Monday, 15 March 2021

A Few Conclusions

   “He set my feet on solid ground and steadied me as I walked along.” Psalm 40:2

 
  The eagles weren’t around the nest yesterday. A friend has seen some a few miles south of here so it won’t be long.
   Despite the bitter cold wind that slipped icy fingers through the fabric of my winter clothes, it took a walk up the road to know the eagles weren’t at home. It was a walk with friends who were just as excited about the potential of seeing these majestic birds.

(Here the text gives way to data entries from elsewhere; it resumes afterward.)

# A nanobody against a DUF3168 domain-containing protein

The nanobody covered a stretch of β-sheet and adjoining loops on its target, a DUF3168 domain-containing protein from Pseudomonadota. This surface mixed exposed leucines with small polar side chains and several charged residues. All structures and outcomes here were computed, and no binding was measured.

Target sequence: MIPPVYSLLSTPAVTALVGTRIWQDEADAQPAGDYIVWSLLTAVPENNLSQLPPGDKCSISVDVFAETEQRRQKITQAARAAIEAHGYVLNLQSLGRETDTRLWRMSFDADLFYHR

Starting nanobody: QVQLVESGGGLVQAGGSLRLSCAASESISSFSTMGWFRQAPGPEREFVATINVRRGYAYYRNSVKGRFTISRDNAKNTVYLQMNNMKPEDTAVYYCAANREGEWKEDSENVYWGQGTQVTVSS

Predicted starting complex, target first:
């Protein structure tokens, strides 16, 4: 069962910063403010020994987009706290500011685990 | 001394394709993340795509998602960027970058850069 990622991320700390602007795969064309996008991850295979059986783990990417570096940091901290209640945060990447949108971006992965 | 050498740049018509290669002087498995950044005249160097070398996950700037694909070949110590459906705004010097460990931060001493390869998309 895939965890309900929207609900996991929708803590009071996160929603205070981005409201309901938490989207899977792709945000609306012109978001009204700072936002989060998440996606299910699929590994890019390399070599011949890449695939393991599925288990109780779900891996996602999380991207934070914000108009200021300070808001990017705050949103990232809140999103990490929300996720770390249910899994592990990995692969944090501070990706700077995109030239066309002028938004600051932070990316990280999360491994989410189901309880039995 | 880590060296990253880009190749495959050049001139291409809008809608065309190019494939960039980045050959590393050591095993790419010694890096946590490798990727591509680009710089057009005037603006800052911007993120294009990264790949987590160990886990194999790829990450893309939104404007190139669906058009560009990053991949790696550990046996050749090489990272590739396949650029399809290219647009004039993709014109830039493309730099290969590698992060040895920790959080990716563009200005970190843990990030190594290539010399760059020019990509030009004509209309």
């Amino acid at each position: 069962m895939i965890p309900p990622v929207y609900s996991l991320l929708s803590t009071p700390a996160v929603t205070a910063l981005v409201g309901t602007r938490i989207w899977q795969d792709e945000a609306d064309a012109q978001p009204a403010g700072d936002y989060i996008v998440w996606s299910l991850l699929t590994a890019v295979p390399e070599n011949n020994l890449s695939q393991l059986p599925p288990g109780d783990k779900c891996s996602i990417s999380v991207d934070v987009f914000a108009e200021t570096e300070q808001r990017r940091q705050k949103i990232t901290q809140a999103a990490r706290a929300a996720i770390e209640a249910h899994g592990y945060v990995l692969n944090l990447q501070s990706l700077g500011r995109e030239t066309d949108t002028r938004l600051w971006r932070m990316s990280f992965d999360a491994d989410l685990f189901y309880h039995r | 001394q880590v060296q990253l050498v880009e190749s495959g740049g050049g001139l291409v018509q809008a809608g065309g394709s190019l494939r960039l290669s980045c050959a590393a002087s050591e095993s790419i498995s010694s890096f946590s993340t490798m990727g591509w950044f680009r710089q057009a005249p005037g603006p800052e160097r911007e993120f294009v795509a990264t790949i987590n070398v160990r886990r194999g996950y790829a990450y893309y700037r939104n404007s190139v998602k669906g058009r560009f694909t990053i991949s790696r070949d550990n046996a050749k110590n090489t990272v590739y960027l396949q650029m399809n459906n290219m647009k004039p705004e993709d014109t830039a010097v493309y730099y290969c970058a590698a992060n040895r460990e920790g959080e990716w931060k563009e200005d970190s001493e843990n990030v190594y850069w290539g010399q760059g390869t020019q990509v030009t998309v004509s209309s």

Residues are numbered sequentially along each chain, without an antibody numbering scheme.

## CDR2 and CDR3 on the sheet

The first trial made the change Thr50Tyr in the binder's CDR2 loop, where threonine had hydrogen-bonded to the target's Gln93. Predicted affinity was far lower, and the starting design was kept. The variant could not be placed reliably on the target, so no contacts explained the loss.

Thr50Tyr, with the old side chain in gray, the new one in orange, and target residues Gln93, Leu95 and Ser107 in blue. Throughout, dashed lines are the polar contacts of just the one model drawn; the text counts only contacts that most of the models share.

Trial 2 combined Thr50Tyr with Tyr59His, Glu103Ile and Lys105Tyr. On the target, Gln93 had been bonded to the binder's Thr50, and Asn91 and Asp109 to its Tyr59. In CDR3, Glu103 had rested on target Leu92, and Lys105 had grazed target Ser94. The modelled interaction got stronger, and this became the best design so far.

  One of those little sports cars with the growly, noisy muffler thought revving his engine right beside us was a funny thing to do. My heart leapt into my throat, the rest of me nearly into the ditch. The devil’s way to try and undermine what God was accomplishing.
  It didn’t work.
  Once the car had passed, snarling away, I focused on where I was walking. There’s a lot of sand beside the pavement, deposited by the snow plow that spreads a mix of salt and sand throughout the winter to keep ice from forming. It made for a mini-beach. It was delightful to briefly imagine there was surf chasing my toes. It help still my racing heart.
  Still, we crossed the street so we were facing against the traffic flow. (Smile, maybe 2 cars drove by after growly passed.) We kept to the side of the road. We mostly walked single file. I was very aware of how ingrained road safety is yet didn’t feel it was necessary to toss it all away. Common sense has its place, too. Trusting God doesn’t mean throwing out all the rules or risking life and limb because you have faith. A human/car collision doesn’t bode well for the person.

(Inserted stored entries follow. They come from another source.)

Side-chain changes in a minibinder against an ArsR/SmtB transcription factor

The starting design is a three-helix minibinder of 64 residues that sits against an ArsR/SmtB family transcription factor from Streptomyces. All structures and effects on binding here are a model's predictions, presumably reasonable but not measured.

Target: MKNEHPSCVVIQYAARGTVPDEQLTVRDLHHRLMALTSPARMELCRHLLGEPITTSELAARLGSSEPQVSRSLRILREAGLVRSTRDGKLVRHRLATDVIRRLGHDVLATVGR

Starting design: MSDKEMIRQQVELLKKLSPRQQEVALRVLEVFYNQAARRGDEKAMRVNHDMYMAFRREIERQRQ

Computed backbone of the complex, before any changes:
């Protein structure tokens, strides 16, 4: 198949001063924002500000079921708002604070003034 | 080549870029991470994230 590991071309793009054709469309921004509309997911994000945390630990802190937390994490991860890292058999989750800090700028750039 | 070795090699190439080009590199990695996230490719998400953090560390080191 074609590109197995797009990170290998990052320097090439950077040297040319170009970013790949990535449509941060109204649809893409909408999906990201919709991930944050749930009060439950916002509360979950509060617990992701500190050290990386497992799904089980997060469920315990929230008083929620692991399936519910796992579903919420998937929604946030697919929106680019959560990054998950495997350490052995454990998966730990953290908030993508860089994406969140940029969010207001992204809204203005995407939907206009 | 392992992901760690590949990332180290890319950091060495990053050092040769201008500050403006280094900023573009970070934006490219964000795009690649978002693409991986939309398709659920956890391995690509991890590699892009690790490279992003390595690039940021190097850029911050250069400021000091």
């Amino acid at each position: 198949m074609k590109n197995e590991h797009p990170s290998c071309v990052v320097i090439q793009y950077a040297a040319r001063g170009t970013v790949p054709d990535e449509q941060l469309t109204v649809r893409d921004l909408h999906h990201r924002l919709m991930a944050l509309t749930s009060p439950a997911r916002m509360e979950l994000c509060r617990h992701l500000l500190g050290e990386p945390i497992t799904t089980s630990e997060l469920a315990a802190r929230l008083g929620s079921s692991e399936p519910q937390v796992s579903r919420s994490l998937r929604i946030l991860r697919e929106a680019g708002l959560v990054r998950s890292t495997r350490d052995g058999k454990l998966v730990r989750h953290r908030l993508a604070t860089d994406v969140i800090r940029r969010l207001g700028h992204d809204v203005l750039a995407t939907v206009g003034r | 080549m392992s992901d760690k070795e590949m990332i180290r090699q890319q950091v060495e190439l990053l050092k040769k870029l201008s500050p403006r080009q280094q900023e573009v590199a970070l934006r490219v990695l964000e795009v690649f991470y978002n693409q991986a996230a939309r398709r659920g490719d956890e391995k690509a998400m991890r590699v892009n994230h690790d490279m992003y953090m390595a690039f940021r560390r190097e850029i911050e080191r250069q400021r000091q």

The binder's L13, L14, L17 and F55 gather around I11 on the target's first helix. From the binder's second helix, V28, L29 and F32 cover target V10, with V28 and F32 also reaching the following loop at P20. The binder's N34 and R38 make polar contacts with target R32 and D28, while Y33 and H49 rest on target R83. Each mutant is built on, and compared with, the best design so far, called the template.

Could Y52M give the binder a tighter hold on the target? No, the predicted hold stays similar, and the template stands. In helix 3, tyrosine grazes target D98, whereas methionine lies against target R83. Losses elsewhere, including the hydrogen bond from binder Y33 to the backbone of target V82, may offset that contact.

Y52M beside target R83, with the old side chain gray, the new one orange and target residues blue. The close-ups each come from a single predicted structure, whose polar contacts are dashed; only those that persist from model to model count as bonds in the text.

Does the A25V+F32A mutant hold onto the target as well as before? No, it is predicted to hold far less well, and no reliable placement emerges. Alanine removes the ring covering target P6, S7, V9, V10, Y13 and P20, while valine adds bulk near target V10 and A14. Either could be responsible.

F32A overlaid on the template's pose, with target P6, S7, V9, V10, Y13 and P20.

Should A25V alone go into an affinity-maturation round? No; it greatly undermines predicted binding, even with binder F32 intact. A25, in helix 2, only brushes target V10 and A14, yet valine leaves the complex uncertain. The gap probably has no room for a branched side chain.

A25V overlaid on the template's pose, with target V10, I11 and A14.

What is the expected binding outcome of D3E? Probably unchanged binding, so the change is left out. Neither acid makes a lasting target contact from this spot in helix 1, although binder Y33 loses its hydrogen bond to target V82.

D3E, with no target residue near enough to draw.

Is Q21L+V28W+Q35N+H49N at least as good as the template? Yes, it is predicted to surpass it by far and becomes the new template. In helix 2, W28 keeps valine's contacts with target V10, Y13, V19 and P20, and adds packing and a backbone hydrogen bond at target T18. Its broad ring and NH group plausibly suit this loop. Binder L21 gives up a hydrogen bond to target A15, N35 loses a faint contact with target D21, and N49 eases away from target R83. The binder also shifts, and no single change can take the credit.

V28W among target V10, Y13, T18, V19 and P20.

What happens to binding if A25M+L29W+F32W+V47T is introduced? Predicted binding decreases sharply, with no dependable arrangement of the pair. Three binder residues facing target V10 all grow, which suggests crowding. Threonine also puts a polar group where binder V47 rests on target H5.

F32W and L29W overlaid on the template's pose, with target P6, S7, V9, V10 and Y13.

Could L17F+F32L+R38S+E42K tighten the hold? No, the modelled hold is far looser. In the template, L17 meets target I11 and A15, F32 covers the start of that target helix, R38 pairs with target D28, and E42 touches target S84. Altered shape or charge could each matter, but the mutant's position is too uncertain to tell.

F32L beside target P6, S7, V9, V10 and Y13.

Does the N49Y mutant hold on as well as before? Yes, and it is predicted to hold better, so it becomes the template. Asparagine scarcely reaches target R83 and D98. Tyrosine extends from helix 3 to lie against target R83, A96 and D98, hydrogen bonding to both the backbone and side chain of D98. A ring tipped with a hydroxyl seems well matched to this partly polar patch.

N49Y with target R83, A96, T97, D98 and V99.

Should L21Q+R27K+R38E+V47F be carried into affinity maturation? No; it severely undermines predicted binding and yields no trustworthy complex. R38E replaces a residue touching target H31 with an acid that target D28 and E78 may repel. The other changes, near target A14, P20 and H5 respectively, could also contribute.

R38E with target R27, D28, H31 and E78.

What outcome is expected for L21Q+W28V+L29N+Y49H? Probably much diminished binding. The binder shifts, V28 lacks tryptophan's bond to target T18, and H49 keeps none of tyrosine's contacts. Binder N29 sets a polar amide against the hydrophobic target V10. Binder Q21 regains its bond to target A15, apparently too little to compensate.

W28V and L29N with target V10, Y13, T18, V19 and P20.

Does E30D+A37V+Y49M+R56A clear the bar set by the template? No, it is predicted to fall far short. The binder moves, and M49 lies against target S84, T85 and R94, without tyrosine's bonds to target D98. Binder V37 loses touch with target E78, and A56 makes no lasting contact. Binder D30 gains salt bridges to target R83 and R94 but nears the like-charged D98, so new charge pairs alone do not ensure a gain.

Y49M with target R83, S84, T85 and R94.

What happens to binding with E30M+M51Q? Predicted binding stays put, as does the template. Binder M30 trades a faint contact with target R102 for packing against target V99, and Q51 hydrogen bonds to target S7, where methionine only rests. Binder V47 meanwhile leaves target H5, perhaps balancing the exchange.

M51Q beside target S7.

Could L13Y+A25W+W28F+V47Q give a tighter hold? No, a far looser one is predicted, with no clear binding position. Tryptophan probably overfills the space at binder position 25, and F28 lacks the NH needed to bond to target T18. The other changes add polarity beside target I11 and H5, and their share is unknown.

  By acknowledging the common sense of it all, a good whack of the fear has dissipated. Even though I’d been severely startled, there were no residual effects. It didn’t steal the joy of being with friends.
 
  Yesterday’s church service was a grim anniversary, being week 52 since The Meeting House went to virtual services due to the growing pandemic.  YouTube has them all by the way. Jimmy gave this week’s teaching, one of several pastors who share the load. The subject was Psalm 40 1:-1, our God of hope. Point after point affirmed almost everything written over the recent blogs to the point it was eerie. (The Holy Spirit is alive and well, isn’t He?)
  Among other things, I quickly wrote down this:
  “When there’s no off button to the feels that you are feeling…”
 
  It’s okay that there are many instances my responses and behaviours are governed by my subconscious. It’s okay to have fears. It’s okay to be broken. Broken can be fixed.
  The contractor I hired to do the renovations introduced me to a product called Mitre Bond. It’s a two stage glue that will hold anything together. It works really, really well. With wood, the wood will break before the glued joint comes apart! Yah...the first time using it, wood ended up securely fastened to my index finger. Good thing skin peels or life would have been awkward. I’ve kept this particular event a secret because sometimes it seems I am stupid to the next level! (FYI, I am laughing about it now.)
  Ok, I’ll be kinder. Inexperienced is more like it.
  Lesson learned: be quicker to pull my finger away if it comes in contact with the glue before it has set. You’ve got about 10 seconds.
 
    I haven’t the faintest idea how this is all connected except to find hope in it all. The goal of walking up the road was completed and enabled peace to blanket some fear invoking childhood lessons. God has affirmed the writing is where He wants me. I’ve had a laugh at my own expense. It’s a good way to start the day. AMEN!